→ **To do**: Exactly the lines from the start of the data below through the line containing "Folding the sequences" must be returned, and no others.
Data to use: Begin
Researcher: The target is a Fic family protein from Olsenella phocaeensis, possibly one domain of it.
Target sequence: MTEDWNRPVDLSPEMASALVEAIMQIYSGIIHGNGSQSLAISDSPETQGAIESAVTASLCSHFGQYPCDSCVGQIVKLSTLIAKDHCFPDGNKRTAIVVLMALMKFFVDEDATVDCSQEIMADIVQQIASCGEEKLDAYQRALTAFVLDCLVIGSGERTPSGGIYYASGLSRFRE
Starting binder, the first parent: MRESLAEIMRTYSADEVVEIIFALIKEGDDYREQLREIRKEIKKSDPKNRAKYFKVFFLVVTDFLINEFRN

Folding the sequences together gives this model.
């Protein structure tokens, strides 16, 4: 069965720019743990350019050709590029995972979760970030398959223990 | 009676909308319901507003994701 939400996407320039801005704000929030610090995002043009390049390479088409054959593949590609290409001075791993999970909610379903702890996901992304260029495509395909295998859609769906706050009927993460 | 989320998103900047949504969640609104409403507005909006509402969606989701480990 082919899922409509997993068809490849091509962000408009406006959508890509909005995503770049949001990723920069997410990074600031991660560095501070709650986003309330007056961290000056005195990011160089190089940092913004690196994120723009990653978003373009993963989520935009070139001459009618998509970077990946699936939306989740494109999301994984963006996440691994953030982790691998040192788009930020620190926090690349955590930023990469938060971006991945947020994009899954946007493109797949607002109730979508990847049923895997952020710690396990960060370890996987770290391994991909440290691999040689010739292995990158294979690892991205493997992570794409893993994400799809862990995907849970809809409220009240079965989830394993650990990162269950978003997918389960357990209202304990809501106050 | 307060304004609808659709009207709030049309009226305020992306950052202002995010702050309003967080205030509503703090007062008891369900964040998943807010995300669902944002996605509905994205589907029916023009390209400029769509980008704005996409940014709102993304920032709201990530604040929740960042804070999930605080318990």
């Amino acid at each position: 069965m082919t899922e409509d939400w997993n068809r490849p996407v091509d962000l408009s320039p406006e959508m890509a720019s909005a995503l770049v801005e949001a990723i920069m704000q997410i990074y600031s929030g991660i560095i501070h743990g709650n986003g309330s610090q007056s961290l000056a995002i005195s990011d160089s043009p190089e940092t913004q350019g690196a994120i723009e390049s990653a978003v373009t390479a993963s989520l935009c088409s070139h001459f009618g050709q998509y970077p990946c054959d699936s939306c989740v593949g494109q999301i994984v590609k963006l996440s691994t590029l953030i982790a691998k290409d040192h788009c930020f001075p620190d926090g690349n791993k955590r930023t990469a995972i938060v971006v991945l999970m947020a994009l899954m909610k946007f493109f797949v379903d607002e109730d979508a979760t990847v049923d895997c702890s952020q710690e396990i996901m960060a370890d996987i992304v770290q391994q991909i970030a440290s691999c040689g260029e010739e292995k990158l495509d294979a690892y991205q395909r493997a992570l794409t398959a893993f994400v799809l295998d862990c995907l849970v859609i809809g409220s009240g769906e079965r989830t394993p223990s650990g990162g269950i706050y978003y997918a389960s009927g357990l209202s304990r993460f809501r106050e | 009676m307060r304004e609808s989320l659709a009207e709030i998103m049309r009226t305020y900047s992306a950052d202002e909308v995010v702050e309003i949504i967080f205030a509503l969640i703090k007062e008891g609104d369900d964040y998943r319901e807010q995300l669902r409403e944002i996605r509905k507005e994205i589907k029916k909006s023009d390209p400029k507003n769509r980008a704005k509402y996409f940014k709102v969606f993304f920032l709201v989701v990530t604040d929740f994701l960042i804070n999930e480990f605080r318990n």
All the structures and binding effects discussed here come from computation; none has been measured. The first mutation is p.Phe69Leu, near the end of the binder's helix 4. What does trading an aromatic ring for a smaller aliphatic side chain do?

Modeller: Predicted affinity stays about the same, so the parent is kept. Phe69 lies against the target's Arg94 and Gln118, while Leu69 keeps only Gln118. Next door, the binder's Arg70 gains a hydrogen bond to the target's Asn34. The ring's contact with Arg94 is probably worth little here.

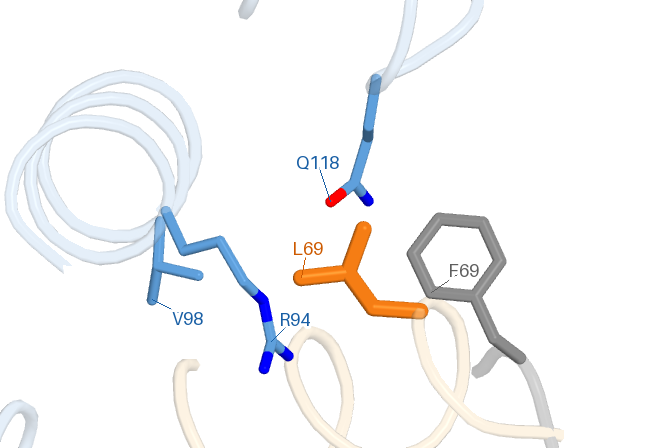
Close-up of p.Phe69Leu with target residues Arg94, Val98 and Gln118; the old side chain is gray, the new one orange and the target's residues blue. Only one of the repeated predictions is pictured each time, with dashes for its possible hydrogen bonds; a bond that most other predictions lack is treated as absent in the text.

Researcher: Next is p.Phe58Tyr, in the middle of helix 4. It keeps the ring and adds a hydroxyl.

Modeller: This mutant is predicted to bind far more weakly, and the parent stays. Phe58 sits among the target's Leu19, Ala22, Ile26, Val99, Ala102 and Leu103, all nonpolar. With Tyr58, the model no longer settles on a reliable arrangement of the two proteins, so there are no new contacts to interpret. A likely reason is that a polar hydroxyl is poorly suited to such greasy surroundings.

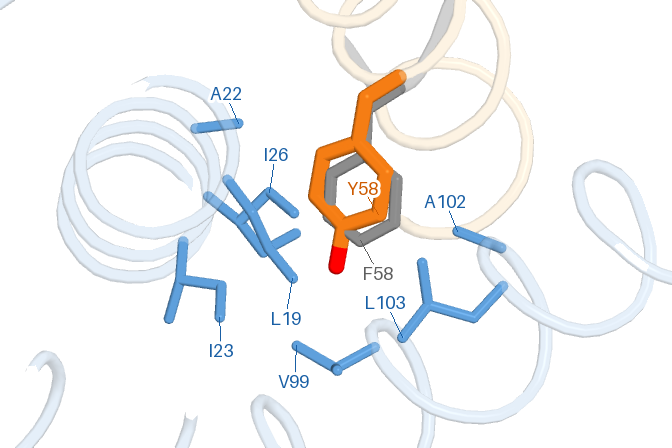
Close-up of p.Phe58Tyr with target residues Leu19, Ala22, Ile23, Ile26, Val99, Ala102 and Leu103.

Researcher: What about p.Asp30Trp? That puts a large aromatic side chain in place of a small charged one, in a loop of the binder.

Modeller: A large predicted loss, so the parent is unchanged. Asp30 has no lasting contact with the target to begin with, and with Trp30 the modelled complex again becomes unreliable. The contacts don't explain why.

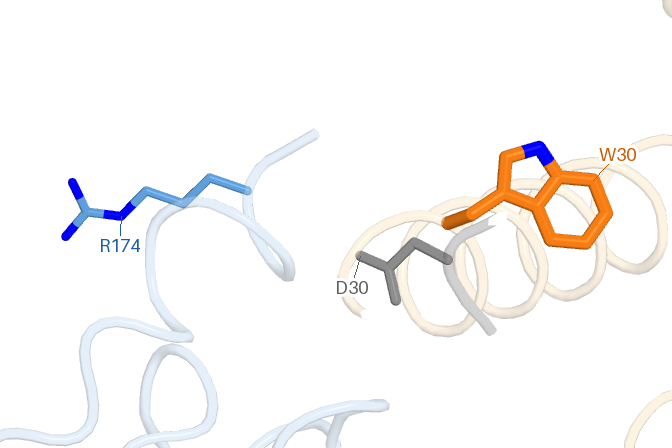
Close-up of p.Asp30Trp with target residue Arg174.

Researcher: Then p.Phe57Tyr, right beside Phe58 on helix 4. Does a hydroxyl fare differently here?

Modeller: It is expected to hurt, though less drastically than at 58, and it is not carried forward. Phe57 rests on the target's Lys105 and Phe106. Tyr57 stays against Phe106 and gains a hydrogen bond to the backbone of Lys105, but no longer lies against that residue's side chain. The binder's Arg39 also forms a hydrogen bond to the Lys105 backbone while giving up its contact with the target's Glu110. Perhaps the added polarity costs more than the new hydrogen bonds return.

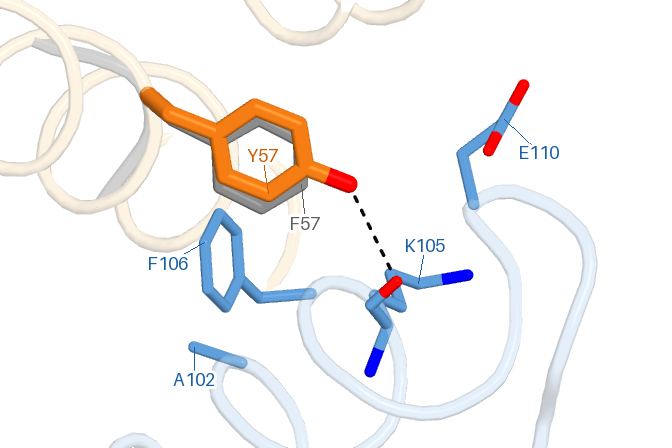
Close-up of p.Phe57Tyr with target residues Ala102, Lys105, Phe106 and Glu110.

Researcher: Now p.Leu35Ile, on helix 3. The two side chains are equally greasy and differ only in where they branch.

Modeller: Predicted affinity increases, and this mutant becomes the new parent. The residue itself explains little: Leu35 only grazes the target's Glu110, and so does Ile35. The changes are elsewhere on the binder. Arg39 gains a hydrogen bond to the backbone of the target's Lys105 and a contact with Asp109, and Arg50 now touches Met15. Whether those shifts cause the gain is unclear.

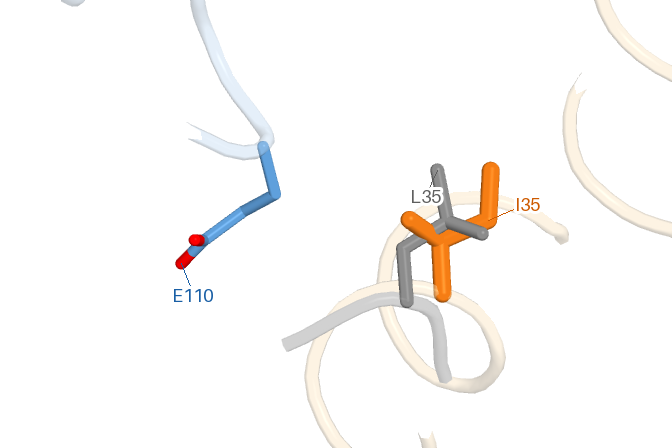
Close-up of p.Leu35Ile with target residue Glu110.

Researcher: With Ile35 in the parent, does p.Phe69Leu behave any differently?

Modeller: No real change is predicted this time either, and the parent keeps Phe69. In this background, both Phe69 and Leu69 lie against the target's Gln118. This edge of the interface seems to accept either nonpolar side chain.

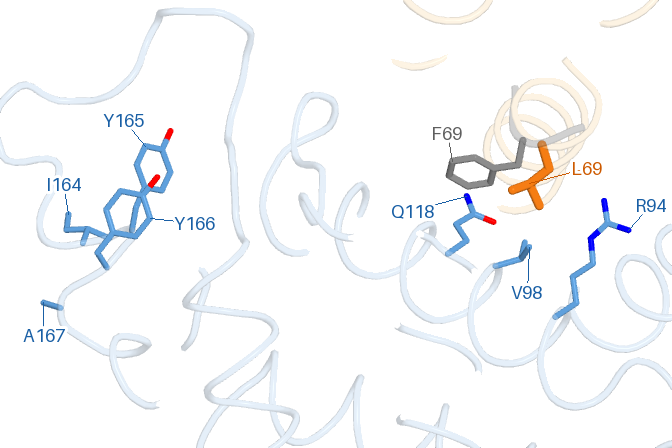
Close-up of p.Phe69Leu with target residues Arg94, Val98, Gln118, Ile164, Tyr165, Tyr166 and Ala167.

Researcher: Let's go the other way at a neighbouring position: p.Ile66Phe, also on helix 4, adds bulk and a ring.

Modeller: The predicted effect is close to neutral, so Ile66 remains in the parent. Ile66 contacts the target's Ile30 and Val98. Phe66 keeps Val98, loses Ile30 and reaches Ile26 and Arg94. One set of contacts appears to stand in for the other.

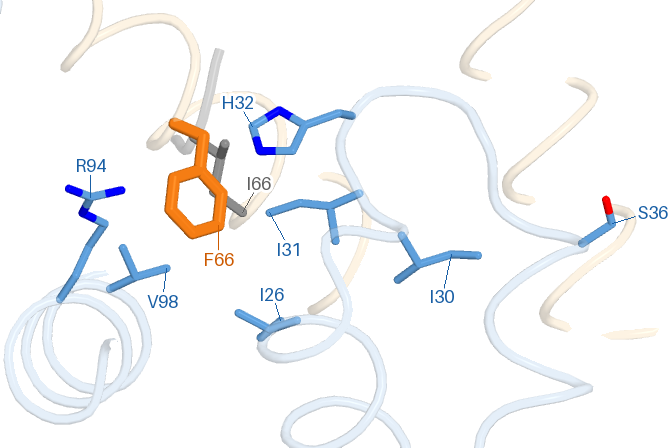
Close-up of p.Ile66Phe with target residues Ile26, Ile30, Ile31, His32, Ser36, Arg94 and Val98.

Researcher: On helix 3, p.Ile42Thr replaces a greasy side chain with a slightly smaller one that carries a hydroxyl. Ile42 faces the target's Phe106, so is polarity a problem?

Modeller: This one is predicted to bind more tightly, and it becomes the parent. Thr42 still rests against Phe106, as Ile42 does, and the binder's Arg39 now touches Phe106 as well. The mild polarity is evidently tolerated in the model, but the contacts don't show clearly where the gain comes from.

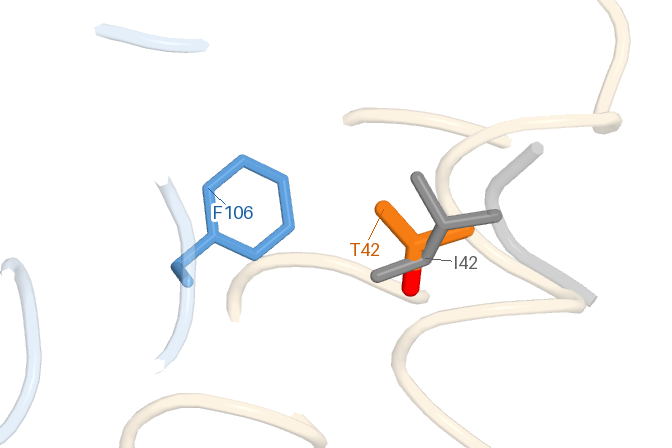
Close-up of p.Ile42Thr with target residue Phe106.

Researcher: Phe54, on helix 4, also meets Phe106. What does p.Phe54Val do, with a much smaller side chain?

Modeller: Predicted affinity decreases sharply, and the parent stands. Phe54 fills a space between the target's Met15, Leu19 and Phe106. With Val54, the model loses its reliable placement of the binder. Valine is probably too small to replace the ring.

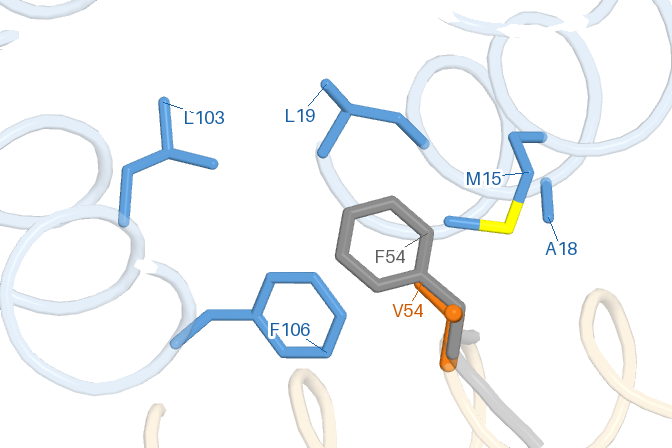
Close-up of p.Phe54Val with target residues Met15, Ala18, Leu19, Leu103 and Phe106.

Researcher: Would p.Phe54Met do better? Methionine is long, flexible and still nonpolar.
Data to use: End
→ **Task result**:
Researcher: The target is a Fic family protein from Olsenella phocaeensis, possibly one domain of it.
Target sequence: MTEDWNRPVDLSPEMASALVEAIMQIYSGIIHGNGSQSLAISDSPETQGAIESAVTASLCSHFGQYPCDSCVGQIVKLSTLIAKDHCFPDGNKRTAIVVLMALMKFFVDEDATVDCSQEIMADIVQQIASCGEEKLDAYQRALTAFVLDCLVIGSGERTPSGGIYYASGLSRFRE
Starting binder, the first parent: MRESLAEIMRTYSADEVVEIIFALIKEGDDYREQLREIRKEIKKSDPKNRAKYFKVFFLVVTDFLINEFRN

Folding the sequences together gives this model.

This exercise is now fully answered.